Let’s draw a phase plane for the following system of coupled differential equations:

$\begin{bmatrix}dx/dt \\ dy/dt \end{bmatrix}=\begin{bmatrix}-1 & 1 \\ 0 & -1 \end{bmatrix}\begin{bmatrix}x \\y\end{bmatrix}=A\begin{bmatrix}x \\y\end{bmatrix}$

Figure 18. Phase plane of a system of coupled differential equations with duplicate eigenvalues and eigenvectors.

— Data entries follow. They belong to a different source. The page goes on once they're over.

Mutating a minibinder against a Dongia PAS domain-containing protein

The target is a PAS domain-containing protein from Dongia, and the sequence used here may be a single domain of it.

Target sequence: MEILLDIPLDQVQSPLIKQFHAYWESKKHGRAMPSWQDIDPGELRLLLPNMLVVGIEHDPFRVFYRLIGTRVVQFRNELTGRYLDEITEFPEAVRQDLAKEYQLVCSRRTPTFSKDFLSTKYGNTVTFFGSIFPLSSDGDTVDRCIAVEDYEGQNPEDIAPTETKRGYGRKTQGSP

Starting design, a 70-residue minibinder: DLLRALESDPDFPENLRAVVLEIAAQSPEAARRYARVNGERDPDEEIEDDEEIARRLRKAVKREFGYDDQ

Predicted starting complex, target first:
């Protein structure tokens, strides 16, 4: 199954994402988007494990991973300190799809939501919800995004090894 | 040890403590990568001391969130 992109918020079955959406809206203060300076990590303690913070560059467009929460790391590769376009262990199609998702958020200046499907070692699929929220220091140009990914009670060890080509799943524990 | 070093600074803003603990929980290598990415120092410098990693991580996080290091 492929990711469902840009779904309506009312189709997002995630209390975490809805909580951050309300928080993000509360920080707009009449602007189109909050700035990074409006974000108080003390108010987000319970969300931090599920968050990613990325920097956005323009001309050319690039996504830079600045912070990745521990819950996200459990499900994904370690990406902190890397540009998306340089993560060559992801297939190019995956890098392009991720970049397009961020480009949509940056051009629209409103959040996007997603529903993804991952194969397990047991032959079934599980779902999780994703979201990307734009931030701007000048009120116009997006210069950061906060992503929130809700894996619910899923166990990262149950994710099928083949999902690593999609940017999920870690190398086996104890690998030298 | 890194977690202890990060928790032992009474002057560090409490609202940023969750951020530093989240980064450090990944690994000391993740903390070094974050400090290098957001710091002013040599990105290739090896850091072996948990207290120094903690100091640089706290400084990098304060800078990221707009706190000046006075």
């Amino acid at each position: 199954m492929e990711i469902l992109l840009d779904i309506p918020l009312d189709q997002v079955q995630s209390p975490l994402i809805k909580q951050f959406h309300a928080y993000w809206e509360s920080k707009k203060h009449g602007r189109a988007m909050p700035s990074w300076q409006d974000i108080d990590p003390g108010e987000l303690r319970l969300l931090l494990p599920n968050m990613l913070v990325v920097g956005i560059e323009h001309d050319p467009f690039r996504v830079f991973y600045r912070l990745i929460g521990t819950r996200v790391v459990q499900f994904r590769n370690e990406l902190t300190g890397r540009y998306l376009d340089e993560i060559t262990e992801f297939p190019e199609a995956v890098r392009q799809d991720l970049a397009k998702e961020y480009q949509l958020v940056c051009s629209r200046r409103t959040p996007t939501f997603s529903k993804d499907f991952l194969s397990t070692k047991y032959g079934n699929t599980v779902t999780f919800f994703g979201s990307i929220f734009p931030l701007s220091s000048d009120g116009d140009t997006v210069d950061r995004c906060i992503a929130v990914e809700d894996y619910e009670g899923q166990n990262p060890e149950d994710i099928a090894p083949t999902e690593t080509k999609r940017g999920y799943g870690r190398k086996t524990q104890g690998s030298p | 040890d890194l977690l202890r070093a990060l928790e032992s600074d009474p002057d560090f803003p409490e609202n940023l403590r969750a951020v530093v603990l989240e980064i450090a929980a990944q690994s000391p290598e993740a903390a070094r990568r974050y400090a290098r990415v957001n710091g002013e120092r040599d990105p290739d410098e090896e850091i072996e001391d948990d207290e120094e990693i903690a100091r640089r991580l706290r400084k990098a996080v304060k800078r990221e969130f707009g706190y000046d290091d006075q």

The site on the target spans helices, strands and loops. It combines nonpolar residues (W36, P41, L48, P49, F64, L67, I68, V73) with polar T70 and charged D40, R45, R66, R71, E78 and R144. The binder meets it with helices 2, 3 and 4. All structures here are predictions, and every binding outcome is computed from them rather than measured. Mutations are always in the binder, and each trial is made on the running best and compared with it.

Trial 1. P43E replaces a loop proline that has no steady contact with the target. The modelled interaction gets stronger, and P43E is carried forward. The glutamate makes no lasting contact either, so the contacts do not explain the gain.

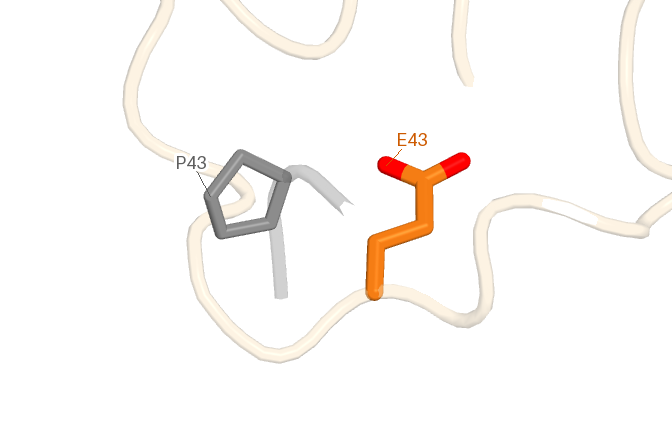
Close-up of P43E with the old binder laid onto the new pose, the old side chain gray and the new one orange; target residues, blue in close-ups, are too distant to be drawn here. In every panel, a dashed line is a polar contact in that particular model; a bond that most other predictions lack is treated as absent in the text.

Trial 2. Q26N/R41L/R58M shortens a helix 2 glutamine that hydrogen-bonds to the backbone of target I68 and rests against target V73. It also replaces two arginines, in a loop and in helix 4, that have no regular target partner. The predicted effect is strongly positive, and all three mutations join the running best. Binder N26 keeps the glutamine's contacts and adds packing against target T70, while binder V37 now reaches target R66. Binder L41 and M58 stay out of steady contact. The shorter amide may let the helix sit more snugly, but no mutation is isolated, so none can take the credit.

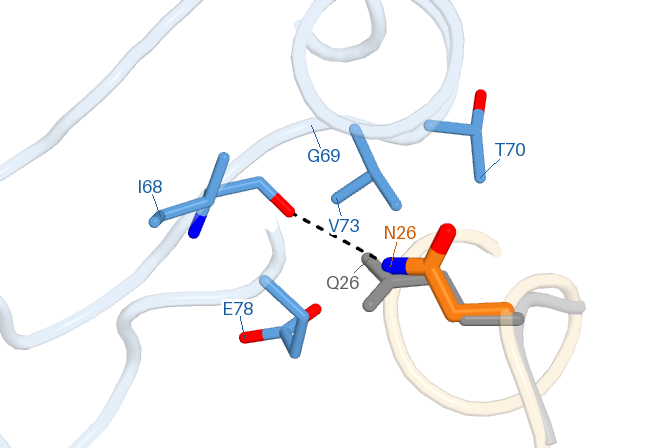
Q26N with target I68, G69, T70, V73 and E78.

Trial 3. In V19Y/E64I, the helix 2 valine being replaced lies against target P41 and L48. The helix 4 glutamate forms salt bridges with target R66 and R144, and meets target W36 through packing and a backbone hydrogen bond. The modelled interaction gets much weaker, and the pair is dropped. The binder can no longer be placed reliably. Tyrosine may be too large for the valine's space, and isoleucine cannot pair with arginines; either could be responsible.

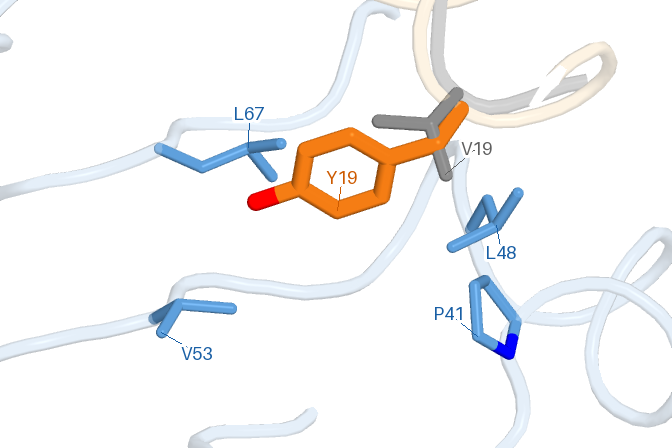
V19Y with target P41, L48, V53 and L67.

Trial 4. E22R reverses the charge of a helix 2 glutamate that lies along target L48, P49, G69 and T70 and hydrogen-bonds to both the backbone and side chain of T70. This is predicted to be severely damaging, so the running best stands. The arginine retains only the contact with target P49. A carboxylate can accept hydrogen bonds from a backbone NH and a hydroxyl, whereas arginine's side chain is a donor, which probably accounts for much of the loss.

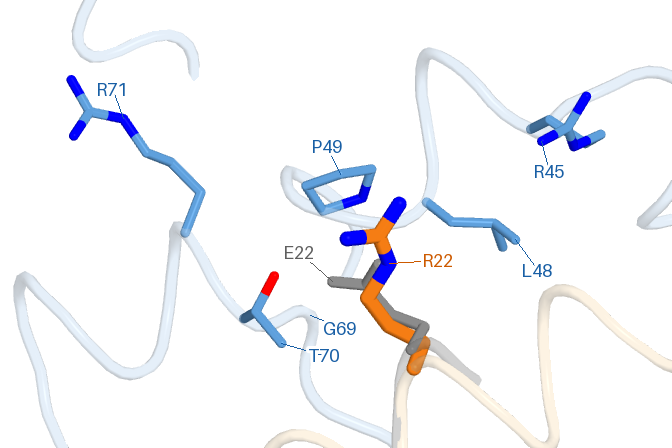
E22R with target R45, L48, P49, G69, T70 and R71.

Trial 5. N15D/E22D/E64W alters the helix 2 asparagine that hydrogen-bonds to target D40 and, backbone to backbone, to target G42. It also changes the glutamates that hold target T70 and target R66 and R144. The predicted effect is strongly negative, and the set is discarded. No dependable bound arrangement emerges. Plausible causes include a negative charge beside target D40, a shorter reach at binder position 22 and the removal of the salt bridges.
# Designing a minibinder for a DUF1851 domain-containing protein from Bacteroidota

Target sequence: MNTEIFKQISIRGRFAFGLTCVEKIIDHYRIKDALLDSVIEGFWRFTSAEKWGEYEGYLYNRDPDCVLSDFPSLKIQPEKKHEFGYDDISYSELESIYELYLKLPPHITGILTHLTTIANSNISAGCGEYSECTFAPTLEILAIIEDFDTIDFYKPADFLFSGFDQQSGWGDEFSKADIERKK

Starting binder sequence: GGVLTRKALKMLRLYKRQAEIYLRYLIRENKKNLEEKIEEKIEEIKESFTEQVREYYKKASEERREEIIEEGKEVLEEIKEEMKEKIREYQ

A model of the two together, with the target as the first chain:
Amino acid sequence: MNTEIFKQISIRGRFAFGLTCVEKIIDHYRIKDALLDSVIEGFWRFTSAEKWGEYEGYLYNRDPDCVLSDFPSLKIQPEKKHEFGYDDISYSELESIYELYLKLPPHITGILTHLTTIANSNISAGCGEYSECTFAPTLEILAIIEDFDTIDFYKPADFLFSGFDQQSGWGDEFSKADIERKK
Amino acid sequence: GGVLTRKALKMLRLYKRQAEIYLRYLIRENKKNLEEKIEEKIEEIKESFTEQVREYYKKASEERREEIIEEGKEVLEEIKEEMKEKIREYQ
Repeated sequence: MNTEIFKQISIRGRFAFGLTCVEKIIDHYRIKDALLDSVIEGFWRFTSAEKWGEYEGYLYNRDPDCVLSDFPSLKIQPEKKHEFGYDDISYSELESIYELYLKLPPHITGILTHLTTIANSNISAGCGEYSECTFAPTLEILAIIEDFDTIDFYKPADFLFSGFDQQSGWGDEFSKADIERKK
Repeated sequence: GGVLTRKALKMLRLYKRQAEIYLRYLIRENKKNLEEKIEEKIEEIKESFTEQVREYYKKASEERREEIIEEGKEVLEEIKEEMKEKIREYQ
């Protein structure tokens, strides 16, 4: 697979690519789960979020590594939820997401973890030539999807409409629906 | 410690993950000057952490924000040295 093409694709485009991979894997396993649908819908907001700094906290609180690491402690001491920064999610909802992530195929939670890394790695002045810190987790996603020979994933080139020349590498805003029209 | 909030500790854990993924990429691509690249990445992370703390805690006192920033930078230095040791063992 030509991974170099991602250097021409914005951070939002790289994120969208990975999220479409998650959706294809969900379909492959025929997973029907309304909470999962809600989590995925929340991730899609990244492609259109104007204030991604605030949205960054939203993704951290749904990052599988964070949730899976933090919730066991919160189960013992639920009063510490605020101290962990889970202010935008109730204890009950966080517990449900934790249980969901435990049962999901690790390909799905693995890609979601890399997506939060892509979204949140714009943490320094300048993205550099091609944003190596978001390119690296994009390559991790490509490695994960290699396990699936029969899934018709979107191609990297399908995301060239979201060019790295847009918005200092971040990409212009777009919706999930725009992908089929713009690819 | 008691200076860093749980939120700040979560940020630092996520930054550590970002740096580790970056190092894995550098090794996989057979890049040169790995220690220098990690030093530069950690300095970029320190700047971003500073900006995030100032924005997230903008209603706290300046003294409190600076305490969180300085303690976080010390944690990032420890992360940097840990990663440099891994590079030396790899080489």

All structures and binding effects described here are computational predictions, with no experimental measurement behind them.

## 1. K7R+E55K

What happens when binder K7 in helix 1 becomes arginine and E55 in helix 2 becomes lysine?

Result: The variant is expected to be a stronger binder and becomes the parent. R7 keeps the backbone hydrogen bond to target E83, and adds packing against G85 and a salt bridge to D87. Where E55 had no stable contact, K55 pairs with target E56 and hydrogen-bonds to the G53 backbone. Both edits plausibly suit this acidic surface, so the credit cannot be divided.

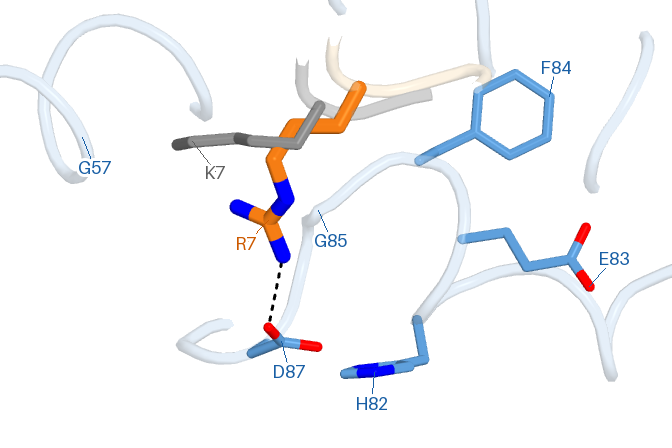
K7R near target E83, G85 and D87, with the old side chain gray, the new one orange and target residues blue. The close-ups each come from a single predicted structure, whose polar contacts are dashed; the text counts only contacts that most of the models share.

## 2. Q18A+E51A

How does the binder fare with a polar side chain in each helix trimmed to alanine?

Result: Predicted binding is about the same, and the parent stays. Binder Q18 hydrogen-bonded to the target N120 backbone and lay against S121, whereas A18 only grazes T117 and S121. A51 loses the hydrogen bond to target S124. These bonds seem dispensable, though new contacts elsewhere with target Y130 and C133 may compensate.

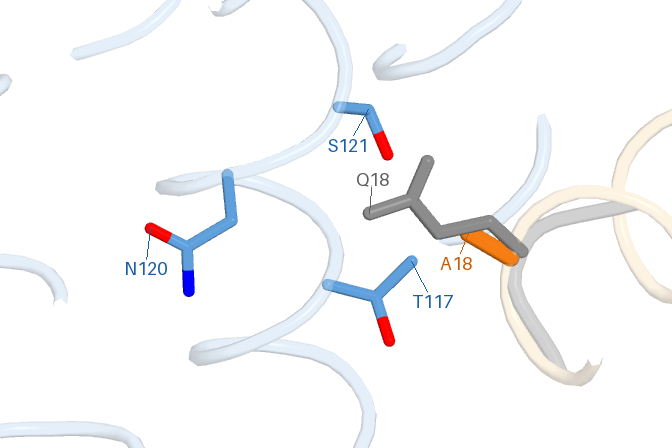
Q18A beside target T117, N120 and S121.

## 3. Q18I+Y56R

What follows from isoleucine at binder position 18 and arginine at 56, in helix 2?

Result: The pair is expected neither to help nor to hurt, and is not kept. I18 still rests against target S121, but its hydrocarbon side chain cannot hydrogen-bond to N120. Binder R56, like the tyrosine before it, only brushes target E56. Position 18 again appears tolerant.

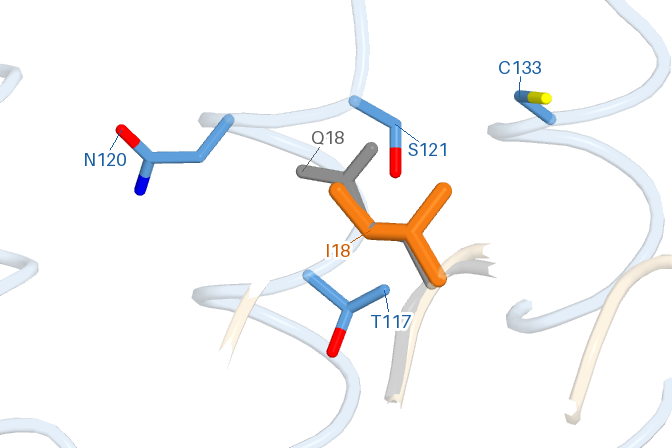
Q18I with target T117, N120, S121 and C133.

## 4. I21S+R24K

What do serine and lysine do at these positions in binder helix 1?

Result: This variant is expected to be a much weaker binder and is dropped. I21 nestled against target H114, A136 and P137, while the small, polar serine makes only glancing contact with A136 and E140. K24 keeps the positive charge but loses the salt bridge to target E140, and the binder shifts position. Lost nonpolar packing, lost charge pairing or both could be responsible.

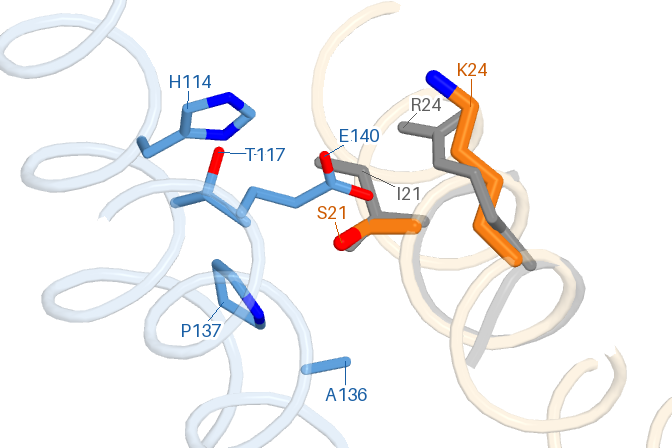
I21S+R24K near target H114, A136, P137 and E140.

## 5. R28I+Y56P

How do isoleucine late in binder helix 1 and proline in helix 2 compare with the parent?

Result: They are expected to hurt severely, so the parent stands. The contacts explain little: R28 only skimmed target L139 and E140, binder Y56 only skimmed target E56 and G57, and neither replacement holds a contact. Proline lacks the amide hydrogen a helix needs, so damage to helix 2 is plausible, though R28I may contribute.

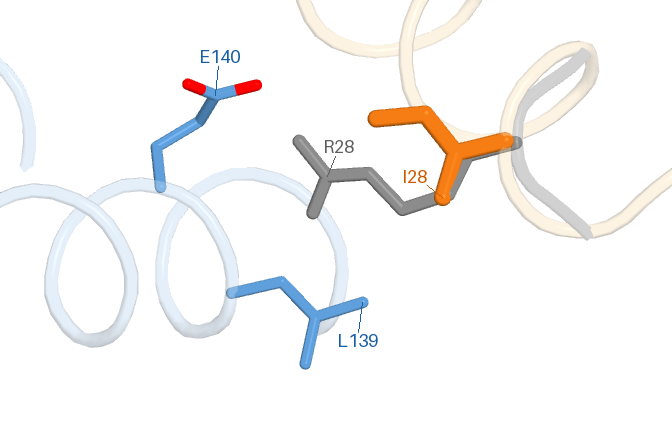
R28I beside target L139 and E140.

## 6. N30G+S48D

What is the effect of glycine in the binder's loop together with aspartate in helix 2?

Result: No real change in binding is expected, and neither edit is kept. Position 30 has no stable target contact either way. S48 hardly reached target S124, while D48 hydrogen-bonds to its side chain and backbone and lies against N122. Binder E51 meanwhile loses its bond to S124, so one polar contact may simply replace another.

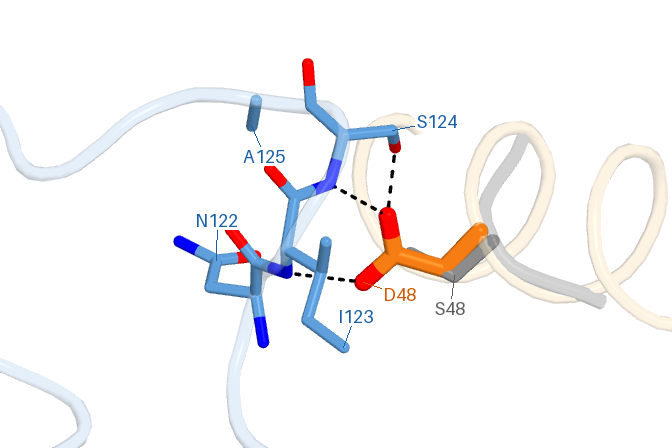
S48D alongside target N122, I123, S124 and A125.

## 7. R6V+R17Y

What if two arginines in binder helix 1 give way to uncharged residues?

1. Let’s not worry too much about why we think of this type of solution. In studying various solutions of differential equations, there are many cases where it is an idea fight. If a solution exists uniquely in a differential equation and we can find the solution in any way, that is the correct answer. Let’s just think of this purely as an ‘idea’ (It should be seen as an idea that was left over after trying many other ways and failing.)